OP-ED

Zohran Mamdani and the Politics of Hypocrisy

Zohran Mamdani and the Politics of Hypocrisy

Alfred Lela

Having lived in the United States for nearly a decade, I know the country well enough to recognize that Zohran Mamdani — beneath his charisma and populist rhetoric — embodies hypocrisy. 

Mamdani’s central claim, repeated in his victory speech, that he is “the mayor of immigrants,” rests on a false premise. America does not need to be reminded that immigrants built it. No one in the United States — least of all Donald Trump — has spoken against immigration itself. What some Americans oppose is illegal immigration, the entry of those who commit crimes or arrive as part of criminal contingents from abroad.

There is no anti-immigrant prejudice in America because the country was founded on a compassionate Christianity that welcomes the stranger while expecting hard work, ethics, and loyalty to the language and flag of the nation. America is great not because immigrants founded it, but because immigrants embraced the single truth of the Constitution — that all men are created equal, endowed by their Creator with unalienable rights, and that the pursuit of happiness is a distinctively American promise.

No president, party, or political doctrine has ever repudiated those founding principles.

As for Muslims, Mamdani may speak with more authority, but his privileged background, however, undermines his rhetoric of grievance. The son of a Muslim family that found success in academia and film, he is proof that the so-called “exclusive America” has always rewarded merit, regardless of color, creed, or origin.

Yet America, a country founded by Christians who fled persecution — often from other Christians — has every right to preserve its civilizational roots. The principle works both ways: just as Americans are told not to teach democracy to Arabs in the Middle East, Muslims in America might be reminded that they cannot expect to install Sharia law, even within their own communities. Fair is fair.

Mamdani’s third line of defense — multiculturalism — is equally false and aggressive. In his circles, multiculturalism has become a code word for blaming the West, Christianity, and the values that shaped its cathedrals, universities, theaters, books, and graves. It pits instinct against institution, and in that unequal fight, the instinctive response of the majority is inevitable. You cannot condemn it for defending itself.

The other minority Mamdani defends — sexual and gender minorities — is even more ideologically fraught. The modern Left has traveled from Simone de Beauvoir’s “second sex” to a “third sex” of post-Marxist, post-revolutionary, post-sexual thought. It has deconstructed the personae sexuae only to elevate a “sexual character” — not a person — that demands unconditional recognition and moral immunity from scrutiny. What it criticizes in the two sexes, it claims as a privilege for itself.
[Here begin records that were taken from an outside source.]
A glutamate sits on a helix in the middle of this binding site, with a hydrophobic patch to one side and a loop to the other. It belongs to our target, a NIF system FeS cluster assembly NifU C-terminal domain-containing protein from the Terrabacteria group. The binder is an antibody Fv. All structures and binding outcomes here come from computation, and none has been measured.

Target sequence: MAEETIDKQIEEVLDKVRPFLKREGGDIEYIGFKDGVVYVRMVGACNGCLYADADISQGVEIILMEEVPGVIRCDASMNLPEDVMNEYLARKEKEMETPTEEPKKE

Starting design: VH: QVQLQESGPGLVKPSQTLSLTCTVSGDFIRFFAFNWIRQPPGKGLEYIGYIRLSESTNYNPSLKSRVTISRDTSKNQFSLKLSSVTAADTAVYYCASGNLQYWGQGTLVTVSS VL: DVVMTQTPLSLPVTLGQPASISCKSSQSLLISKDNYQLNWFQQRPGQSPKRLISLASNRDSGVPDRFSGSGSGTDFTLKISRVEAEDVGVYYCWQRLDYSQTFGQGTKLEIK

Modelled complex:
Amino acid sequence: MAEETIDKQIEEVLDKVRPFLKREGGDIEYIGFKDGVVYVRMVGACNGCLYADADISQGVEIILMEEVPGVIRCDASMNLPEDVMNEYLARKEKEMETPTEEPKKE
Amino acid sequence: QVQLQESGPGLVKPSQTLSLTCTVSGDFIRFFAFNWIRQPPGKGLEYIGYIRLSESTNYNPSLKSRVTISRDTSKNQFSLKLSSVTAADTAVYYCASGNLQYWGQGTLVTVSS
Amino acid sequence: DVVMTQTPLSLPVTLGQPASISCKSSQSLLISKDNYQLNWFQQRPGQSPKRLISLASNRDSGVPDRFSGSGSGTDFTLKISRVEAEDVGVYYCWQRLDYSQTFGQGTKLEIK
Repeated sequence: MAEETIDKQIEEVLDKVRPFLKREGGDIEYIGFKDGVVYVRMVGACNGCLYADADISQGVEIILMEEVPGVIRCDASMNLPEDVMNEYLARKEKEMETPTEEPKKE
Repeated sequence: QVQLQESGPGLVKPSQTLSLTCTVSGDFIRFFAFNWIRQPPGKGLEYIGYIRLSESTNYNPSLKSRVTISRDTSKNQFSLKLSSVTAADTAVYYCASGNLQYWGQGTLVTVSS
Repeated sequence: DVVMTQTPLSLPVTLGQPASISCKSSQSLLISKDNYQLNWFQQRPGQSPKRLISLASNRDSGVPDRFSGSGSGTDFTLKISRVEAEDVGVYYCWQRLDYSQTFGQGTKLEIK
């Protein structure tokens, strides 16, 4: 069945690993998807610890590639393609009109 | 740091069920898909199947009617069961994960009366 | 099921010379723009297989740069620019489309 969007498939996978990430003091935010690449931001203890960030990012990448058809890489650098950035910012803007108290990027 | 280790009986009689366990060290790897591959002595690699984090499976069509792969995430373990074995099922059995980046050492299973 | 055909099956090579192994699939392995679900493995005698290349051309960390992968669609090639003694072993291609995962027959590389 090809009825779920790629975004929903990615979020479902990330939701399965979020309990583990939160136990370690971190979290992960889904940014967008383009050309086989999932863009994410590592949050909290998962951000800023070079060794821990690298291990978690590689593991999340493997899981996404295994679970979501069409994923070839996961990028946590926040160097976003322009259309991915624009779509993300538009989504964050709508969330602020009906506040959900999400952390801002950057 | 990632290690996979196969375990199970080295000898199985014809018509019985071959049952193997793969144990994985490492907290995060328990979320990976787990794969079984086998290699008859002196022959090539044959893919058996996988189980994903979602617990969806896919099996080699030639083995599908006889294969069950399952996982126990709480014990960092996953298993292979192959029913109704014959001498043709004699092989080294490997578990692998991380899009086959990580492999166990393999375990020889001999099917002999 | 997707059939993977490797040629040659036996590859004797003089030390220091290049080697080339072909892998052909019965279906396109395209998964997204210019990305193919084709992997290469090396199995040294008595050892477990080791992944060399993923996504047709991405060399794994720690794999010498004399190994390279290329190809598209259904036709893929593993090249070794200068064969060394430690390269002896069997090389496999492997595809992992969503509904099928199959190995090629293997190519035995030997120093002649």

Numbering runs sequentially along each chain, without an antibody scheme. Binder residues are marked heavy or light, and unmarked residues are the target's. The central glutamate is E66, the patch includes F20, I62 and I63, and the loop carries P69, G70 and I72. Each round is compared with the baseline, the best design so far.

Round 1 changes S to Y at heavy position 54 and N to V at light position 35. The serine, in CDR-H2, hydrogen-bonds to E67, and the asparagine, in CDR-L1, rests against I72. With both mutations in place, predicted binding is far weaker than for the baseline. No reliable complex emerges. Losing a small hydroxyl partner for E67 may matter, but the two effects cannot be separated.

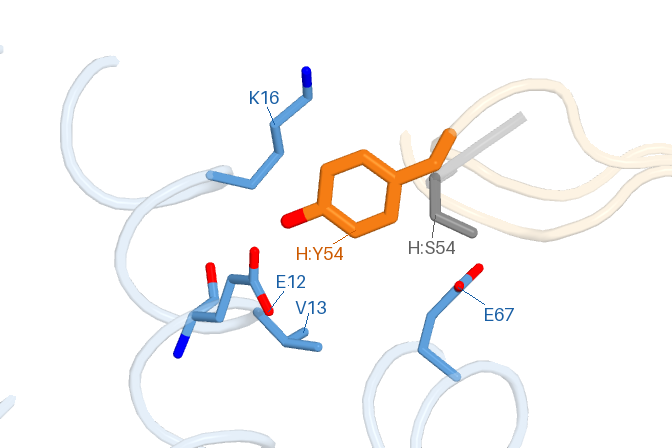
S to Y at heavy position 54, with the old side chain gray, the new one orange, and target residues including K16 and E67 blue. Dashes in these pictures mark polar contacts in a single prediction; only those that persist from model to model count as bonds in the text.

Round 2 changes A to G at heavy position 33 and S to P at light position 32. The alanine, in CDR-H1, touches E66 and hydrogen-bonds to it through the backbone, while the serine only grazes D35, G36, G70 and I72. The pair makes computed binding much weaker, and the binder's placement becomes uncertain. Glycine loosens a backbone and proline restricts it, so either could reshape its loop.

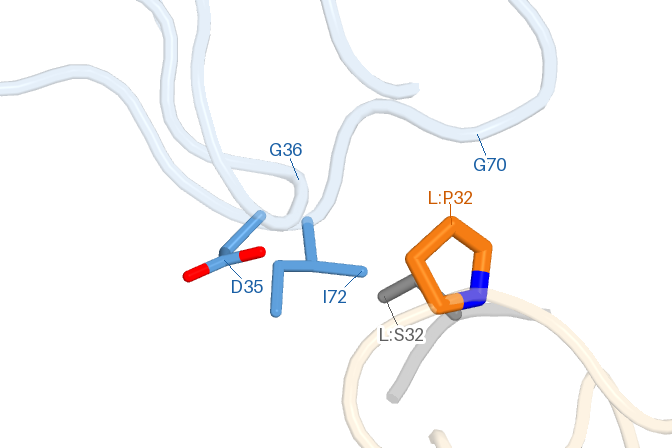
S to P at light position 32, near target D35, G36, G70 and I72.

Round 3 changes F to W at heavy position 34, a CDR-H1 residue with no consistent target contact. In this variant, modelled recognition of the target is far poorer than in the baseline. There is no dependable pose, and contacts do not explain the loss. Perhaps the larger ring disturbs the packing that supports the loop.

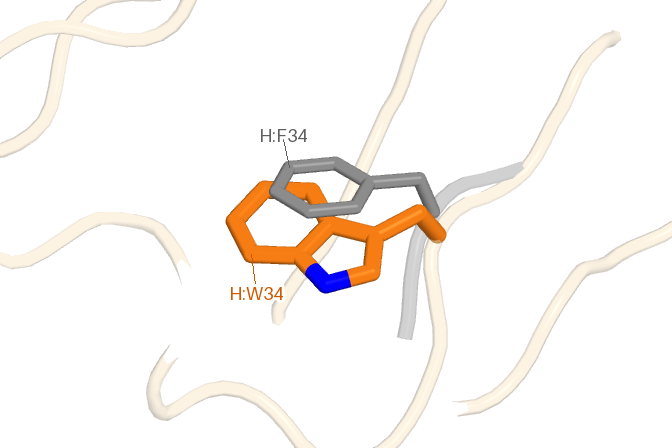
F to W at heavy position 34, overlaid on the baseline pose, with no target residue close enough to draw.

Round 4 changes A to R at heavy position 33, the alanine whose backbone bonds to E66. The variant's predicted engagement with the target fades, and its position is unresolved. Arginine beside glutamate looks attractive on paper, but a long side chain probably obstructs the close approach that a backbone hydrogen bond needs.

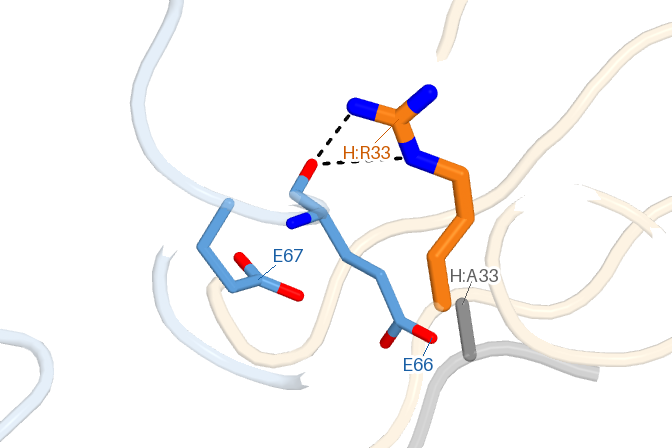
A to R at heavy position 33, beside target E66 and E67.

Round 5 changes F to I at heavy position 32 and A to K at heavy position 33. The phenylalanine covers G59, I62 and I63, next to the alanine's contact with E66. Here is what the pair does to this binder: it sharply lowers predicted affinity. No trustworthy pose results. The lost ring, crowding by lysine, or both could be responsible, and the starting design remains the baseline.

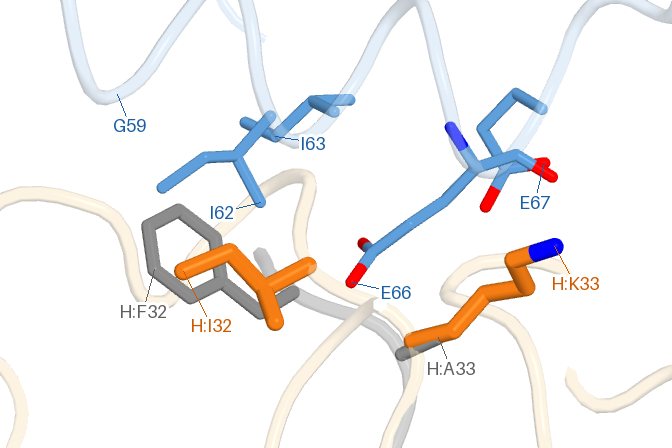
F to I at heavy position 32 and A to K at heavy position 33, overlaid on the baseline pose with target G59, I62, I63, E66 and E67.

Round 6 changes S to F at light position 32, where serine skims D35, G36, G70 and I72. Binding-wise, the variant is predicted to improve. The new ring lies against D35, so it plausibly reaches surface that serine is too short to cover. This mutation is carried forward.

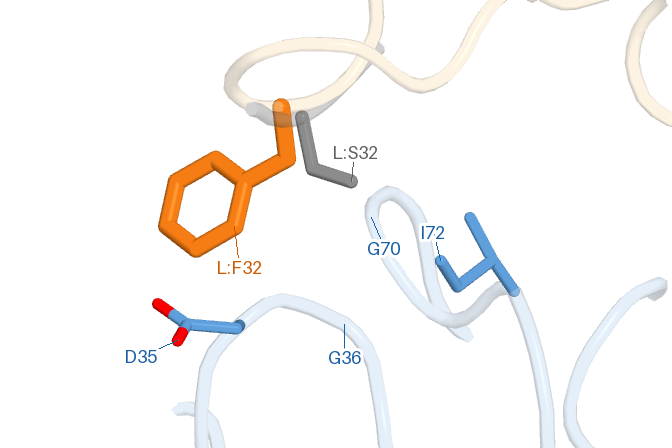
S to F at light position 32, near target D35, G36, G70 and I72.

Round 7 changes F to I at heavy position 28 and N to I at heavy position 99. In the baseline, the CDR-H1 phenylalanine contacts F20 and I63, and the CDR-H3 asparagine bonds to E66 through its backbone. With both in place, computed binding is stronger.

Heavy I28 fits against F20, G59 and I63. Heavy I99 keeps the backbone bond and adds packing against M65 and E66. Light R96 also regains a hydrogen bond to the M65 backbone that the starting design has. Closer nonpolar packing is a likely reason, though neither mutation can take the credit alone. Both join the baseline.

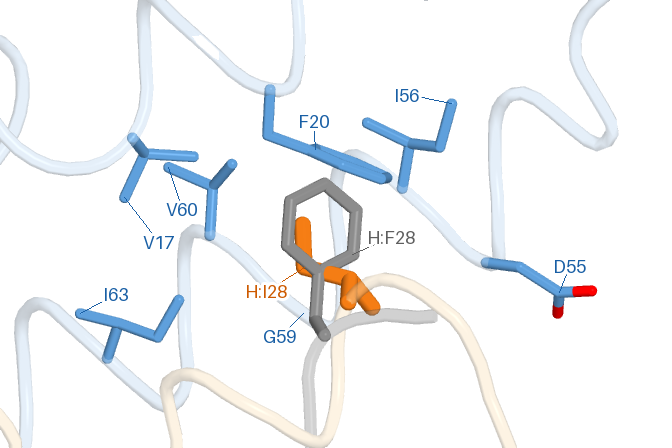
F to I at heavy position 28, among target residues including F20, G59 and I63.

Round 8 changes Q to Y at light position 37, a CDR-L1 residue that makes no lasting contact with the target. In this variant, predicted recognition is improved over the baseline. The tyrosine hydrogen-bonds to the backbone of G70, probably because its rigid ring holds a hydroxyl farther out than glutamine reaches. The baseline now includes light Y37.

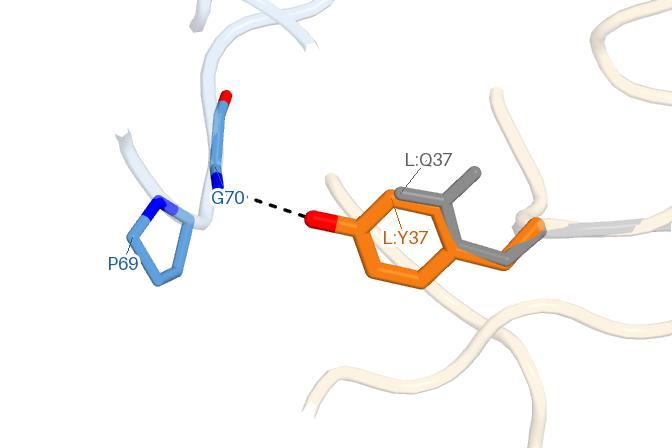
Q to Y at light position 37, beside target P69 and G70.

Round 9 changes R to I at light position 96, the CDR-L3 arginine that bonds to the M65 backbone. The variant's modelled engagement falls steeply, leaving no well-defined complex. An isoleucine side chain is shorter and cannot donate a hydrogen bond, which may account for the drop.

This “third gender,” shielded and sanctified by the radical Left, has fractured two of America’s most essential institutions: the family and the school. What children are taught in the morning — that it’s perfectly fine to be “different” or “trans” — often collides with what they learn at home from parents who come from the two original sexes and two millennia of civilization.

That fracture, not the traditional family or religion, is what has produced today’s cultural confusion — not the America of the Founding Fathers that Mamdani and his allies denounce.

Mamdani has thus become a kind of monarch of hypocritical minorities — coalitions that demand equality but interpret it as domination. Their union has produced a fragile, artificial majority in New York, nothing more than a short-lived moral apartheid.

This unholy alliance of minorities that sanctify their impulses and act as if they were the majority is the true distortion of their supposed triumph. It does not resolve the dilemma of the American or global Left, which remains unsolvable because it seeks meaning in what is unnatural — and because it insists on playing God.

Marxism failed once as an ideology; it will fail again in this new guise. Mamdani is not the explanation of this failure — only its latest symptom.